The Thirteenth Amendment – Prisons in the United States & Cuba

However, there is an exception to the Thirteenth Amendment where slavery is abolished except when someone is convicted of a crime.  This exception to the 13th Amendment was a clear violation of the Eight Amendment to the Constitution that prohibits “cruel and unusual punishment.”  The current book interviewing the Cuban Five makes the unmistakable case that the prison system in this country is in open violation of the Eighth Amendment to the Constitution.

In their book, the Cuban Five also talked about the prison system in Cuba.  Sentences for crimes are usually of much shorter duration than those sentences in this country.  In one prison in this country where one of the five lived, the average sentence was 90 years.

A case was sighted of a young Cuban who had been the victim of bullying.  Unlike  in this country, bullying is rare in Cuba.  However, in this case a young person lost his life and the murderer received a prison sentence.

The person who went to prison had the right to an education and received a university degree in psychology.  Today, this person is a professional psychologist in Cuba and there is no stigma associated with the fact that he took someone’s life.

There were other contrasts the Cuban Five pointed to between Cuba and the United States.  One of the Cubans lived in a prison in California where gang members also served their sentences.  One of these gang members spoke about why young people join gangs.

In the elementary schools that working people attend in the Los Angeles area gang members routinely bully young people.  Someone can avoid this bullying by joining a gang.  When the gang asks a member to murder someone, the choice is clear.  Either the gang member carries out the murder, or that gang member will be murdered.

The Cuban Five acknowledged that they had more comfortable living conditions in the United States than in Cuba.  However, Cuban children can feel safe playing in the streets all night long.  This is one of the benefits the Cuban people won along with education and health care.  In this country, working people routinely go into severe debt in order to pay the costs of health care and education.

The battle to maintain dignity in U.S. prisons

In another theme of this book the Cuban Five explained how they were able to maintain their dignity while experiencing the horrors of the prison system.  They understood that when they volunteered for their assignment as spies there was the possibility of prison.  So, they were prepared to loose the comforts life has to offer in order to carry out their assignment.  This meant they were prepared to loose contact with their families as well as the right to come and go as they pleased.

Once they came to this realization that they might loose everything, they were able to adjust to the prison environment.  They respected all prisoners and they received respect. 

Several prisoners subscribed to The Militant newspaper because it supports prisoners rights as well as the rights of all workers.  When prisoners saw how the case of the Cuban Five was winning international support in articles in The Militant, this won them even more support. 

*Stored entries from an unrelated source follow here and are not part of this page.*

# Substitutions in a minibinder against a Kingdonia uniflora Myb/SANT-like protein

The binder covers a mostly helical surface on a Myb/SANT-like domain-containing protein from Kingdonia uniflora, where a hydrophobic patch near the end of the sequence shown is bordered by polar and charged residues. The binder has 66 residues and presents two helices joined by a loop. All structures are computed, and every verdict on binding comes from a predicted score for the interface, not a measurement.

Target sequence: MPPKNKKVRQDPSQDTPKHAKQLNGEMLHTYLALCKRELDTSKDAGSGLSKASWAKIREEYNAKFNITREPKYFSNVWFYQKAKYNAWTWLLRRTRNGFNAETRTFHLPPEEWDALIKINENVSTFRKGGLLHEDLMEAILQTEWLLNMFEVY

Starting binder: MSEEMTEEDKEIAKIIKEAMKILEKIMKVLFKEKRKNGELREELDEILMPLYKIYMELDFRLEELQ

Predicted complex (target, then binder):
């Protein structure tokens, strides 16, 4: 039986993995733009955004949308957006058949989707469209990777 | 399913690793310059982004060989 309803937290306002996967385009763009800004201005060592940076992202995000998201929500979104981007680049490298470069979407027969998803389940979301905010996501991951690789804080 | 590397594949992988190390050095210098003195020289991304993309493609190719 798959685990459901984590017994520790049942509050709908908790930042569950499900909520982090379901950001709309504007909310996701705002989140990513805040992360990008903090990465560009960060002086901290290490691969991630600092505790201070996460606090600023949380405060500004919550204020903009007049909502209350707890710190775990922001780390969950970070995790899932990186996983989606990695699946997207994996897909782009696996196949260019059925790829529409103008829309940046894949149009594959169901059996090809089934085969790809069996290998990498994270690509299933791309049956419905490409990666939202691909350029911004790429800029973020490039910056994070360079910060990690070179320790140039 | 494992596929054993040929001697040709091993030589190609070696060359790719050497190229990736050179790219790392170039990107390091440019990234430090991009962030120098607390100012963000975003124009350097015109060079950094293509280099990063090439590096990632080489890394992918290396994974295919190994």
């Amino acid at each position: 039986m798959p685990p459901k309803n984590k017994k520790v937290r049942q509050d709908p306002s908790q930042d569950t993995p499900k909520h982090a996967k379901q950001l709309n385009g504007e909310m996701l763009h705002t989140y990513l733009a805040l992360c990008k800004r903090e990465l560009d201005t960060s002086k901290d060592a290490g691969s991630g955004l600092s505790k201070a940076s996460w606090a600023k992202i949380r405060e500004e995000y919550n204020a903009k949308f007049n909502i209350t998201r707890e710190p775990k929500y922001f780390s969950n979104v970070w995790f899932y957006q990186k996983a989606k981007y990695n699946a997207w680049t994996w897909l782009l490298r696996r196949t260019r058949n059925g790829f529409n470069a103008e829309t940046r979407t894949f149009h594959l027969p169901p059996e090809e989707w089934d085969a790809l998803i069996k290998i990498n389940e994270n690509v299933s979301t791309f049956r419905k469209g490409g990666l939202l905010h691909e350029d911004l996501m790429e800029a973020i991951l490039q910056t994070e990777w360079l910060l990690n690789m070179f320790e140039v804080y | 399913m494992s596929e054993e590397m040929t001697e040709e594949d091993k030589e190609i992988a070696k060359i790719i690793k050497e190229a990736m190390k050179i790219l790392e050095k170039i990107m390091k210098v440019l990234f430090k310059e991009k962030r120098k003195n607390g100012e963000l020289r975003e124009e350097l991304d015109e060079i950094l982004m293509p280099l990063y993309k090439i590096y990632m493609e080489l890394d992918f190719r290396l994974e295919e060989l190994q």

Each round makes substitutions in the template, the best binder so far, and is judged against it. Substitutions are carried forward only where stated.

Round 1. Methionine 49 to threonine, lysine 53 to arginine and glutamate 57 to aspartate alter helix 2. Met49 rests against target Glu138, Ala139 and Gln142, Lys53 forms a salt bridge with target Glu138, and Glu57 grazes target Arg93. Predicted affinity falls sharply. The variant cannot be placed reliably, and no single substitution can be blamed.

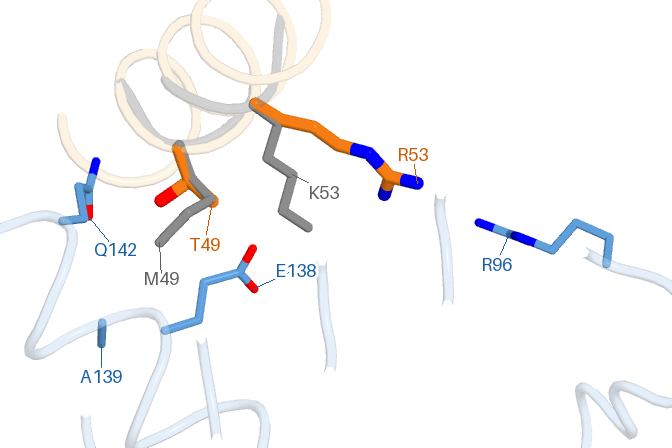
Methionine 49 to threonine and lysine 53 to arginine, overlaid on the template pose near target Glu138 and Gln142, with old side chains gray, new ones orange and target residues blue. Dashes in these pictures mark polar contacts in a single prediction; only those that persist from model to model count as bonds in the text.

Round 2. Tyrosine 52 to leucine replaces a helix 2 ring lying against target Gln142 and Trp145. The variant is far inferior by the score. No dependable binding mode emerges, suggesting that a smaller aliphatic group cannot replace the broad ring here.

I believe that the example of the Cuban Five shows how human beings can develop the disciple needed to take on the immensely powerful world capitalist system.  As more people become aware of the fact that the only way for humanity to advance will be with a government that makes human needs its only priority.  The story of the Cuban Five is about individuals who gave everything they had to defend the Cuban government that makes people and not profits their priority.